(Collection entries)
####################

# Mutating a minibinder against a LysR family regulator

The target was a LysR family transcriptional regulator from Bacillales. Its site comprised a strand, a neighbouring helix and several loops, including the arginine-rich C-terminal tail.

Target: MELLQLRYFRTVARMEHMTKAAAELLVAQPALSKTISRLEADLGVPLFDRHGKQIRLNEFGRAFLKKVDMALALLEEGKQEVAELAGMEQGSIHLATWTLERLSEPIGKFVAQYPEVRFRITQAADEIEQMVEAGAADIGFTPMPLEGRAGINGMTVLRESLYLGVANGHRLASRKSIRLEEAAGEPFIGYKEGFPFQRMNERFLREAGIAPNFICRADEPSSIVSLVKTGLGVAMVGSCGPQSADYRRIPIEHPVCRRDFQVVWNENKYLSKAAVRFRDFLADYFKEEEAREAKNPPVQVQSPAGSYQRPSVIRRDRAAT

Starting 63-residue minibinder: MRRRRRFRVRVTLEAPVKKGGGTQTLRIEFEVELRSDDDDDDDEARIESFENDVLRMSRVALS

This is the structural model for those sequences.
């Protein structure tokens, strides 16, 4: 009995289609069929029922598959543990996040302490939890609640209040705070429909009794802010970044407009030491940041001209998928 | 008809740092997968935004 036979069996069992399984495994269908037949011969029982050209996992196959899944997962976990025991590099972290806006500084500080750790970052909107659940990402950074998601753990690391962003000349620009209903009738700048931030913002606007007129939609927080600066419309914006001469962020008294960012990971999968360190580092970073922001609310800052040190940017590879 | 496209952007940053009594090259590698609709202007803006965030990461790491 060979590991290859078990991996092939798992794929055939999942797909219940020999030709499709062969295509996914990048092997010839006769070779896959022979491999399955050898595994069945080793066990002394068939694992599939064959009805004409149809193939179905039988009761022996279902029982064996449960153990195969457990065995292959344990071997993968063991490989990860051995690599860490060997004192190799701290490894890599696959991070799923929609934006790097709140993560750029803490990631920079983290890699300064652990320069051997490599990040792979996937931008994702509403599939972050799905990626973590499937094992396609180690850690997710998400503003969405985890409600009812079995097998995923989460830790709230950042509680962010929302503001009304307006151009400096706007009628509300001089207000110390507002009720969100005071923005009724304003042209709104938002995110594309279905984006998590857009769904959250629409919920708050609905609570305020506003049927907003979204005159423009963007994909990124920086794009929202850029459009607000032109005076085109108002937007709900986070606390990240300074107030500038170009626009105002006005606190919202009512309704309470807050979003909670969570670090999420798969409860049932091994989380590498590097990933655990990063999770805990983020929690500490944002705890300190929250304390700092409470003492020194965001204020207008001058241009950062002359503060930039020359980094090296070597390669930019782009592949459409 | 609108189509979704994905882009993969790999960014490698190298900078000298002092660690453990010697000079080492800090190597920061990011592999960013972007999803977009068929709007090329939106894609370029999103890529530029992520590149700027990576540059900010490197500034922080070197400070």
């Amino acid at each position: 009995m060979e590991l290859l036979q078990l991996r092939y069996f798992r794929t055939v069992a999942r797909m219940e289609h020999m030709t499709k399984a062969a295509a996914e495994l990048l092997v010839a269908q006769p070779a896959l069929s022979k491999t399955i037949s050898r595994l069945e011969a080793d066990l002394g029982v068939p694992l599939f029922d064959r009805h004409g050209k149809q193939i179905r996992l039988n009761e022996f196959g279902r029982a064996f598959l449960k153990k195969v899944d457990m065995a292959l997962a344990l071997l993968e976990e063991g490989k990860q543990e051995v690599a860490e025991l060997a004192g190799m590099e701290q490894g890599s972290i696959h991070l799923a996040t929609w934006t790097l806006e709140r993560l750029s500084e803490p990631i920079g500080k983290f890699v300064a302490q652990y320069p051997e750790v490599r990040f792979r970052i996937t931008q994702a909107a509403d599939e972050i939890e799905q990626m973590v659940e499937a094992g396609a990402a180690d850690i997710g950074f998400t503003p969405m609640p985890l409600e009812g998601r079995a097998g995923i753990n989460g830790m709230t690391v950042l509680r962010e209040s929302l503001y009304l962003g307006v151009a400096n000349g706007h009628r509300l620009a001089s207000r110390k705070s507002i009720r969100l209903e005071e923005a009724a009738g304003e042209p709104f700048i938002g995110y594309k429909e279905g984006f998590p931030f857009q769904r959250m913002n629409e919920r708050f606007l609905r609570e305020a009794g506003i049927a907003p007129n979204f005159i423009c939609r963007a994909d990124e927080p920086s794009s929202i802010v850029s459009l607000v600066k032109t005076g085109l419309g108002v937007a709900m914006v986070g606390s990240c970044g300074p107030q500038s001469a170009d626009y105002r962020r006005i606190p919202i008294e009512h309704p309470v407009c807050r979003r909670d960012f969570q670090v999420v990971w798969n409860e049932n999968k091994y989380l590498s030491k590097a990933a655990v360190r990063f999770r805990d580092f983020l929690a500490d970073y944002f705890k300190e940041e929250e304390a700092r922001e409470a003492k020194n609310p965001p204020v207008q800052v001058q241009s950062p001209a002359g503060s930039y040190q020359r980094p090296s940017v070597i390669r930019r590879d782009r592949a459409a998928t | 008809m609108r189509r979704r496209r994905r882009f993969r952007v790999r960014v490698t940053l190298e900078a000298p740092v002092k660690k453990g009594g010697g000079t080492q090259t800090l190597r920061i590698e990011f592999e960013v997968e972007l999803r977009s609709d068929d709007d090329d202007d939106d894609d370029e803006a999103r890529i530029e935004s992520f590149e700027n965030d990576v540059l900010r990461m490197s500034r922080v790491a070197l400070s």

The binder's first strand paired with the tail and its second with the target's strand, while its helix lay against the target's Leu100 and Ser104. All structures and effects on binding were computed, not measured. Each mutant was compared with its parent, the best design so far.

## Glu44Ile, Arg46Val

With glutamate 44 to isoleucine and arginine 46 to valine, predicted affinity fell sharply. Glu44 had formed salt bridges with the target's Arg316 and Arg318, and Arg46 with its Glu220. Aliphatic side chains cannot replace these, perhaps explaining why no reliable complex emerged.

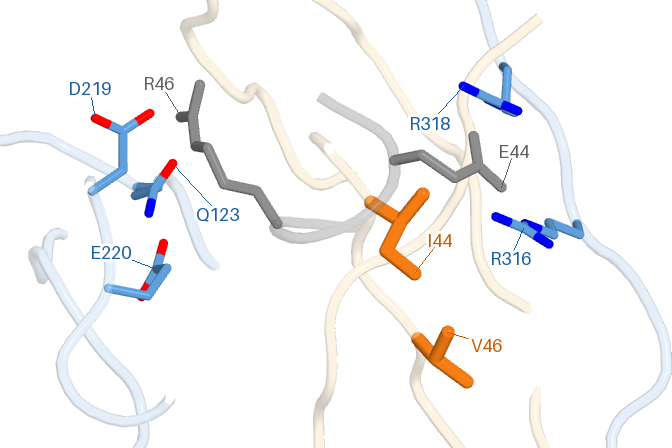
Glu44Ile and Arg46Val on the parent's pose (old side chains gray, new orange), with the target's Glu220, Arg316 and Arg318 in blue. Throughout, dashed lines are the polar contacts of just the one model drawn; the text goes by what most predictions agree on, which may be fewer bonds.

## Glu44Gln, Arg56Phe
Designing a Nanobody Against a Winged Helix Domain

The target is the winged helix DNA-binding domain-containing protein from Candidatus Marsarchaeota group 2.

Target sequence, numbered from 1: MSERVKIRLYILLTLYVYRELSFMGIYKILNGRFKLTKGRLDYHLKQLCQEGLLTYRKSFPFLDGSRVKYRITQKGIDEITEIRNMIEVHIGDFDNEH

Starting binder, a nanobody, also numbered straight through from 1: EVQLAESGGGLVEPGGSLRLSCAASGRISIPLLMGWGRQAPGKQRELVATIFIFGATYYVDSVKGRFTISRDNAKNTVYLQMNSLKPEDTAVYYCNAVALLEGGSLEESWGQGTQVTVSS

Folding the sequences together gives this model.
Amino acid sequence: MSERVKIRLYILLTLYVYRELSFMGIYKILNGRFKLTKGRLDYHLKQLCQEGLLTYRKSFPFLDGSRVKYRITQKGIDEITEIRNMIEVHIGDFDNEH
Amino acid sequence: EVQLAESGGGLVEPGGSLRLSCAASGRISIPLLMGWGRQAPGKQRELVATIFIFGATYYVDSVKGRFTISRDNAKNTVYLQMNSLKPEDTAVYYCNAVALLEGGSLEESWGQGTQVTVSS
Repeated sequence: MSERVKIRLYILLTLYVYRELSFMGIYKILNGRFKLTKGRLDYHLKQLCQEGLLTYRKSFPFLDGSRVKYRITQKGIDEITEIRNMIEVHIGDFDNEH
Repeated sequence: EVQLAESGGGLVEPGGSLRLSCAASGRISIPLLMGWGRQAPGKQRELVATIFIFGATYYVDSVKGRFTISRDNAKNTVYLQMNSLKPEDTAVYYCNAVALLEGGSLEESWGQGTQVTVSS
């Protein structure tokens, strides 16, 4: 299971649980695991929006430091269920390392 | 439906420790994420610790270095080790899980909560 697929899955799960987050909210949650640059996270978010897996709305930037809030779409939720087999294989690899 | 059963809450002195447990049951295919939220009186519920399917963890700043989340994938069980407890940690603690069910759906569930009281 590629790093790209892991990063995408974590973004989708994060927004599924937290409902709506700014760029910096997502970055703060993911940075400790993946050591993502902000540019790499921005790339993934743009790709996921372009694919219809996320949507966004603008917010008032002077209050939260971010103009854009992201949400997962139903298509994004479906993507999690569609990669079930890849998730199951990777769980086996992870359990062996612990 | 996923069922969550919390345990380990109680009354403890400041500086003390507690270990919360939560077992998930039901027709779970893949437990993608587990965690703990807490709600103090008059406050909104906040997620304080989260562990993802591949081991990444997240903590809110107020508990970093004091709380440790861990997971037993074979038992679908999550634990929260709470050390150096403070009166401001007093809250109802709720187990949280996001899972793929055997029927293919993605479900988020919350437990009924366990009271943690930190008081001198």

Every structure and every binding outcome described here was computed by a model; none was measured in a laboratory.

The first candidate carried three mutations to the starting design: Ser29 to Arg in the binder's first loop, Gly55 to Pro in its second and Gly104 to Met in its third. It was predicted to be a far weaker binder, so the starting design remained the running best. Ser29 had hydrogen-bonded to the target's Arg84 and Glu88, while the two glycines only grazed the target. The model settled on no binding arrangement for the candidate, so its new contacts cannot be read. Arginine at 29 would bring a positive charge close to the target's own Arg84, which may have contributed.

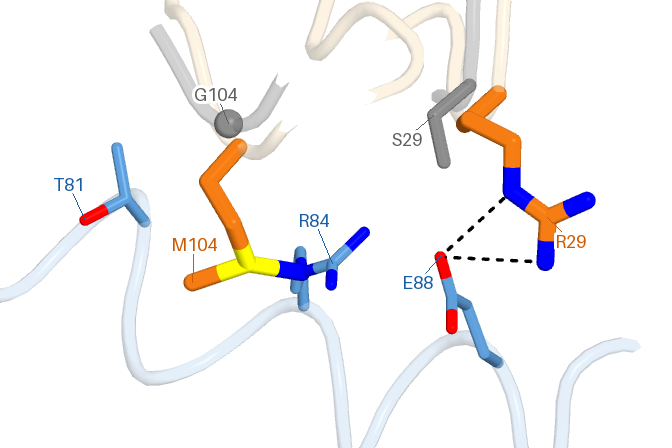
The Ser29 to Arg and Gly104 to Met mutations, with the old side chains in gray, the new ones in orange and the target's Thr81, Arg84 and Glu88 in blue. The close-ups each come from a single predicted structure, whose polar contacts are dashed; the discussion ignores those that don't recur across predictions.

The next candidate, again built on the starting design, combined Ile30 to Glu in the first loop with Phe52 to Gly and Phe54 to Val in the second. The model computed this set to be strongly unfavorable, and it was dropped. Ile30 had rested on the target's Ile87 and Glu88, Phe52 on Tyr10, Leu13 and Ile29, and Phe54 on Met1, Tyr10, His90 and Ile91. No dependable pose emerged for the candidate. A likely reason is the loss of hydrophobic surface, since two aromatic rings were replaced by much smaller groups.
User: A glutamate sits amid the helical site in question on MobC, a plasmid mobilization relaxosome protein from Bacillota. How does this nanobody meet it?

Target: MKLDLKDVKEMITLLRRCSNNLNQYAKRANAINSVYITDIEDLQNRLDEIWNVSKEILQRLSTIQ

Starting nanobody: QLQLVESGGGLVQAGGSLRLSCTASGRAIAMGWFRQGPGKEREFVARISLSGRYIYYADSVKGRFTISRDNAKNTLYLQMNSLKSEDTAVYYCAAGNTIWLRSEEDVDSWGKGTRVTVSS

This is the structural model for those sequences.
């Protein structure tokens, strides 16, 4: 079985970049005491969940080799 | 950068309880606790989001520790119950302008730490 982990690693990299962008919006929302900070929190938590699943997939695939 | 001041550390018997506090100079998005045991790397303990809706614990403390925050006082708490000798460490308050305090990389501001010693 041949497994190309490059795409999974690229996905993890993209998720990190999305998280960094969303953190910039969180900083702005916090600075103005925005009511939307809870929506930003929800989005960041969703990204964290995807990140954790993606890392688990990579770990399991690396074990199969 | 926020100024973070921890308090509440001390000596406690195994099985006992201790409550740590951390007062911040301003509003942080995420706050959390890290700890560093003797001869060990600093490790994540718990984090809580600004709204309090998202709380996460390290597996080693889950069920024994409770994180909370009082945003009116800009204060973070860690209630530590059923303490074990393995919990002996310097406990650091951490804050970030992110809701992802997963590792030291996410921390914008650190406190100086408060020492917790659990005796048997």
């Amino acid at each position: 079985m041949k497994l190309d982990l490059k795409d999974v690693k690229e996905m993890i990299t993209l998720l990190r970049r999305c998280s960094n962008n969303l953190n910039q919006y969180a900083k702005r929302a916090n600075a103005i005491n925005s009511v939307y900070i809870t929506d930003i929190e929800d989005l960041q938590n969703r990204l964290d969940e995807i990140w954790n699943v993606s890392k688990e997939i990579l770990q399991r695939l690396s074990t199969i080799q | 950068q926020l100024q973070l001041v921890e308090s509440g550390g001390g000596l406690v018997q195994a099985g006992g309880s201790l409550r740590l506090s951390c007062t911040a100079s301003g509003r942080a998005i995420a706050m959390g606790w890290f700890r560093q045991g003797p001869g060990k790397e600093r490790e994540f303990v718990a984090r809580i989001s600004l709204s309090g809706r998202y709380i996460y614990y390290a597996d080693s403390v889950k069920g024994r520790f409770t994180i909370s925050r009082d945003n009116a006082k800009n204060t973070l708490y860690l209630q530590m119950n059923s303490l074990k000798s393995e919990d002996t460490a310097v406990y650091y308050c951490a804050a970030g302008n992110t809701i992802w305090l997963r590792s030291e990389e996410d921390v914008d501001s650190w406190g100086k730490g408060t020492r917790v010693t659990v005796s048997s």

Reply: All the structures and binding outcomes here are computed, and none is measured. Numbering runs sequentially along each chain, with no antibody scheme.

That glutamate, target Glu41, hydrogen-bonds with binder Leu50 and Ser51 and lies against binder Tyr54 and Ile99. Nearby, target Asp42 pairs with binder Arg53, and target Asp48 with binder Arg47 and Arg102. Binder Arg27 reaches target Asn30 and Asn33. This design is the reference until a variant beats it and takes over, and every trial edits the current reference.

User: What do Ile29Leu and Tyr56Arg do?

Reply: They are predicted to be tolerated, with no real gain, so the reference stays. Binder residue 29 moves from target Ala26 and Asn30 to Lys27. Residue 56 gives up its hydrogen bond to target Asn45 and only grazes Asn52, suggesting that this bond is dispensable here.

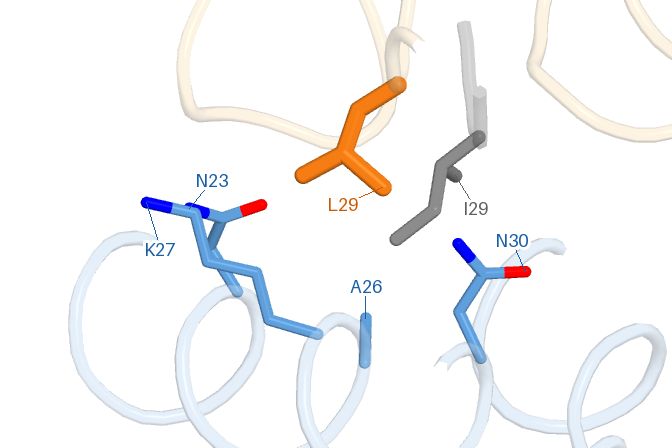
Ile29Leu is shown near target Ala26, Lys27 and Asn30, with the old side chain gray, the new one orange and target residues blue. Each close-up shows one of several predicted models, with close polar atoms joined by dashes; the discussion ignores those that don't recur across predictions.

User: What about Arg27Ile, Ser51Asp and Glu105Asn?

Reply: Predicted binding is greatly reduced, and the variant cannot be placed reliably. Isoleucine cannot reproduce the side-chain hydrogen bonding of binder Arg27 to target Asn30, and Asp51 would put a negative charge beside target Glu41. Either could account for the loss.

####################

### The task:
Both end lines included, restate word for word the lines above from the line with "16, 4: 299971649980695991929006430091269920390392" to the line with "Every structure and", and nothing else.

### Response to the task:
């Protein structure tokens, strides 16, 4: 299971649980695991929006430091269920390392 | 439906420790994420610790270095080790899980909560 697929899955799960987050909210949650640059996270978010897996709305930037809030779409939720087999294989690899 | 059963809450002195447990049951295919939220009186519920399917963890700043989340994938069980407890940690603690069910759906569930009281 590629790093790209892991990063995408974590973004989708994060927004599924937290409902709506700014760029910096997502970055703060993911940075400790993946050591993502902000540019790499921005790339993934743009790709996921372009694919219809996320949507966004603008917010008032002077209050939260971010103009854009992201949400997962139903298509994004479906993507999690569609990669079930890849998730199951990777769980086996992870359990062996612990 | 996923069922969550919390345990380990109680009354403890400041500086003390507690270990919360939560077992998930039901027709779970893949437990993608587990965690703990807490709600103090008059406050909104906040997620304080989260562990993802591949081991990444997240903590809110107020508990970093004091709380440790861990997971037993074979038992679908999550634990929260709470050390150096403070009166401001007093809250109802709720187990949280996001899972793929055997029927293919993605479900988020919350437990009924366990009271943690930190008081001198």

Every structure and every binding outcome described here was computed by a model; none was measured in a laboratory.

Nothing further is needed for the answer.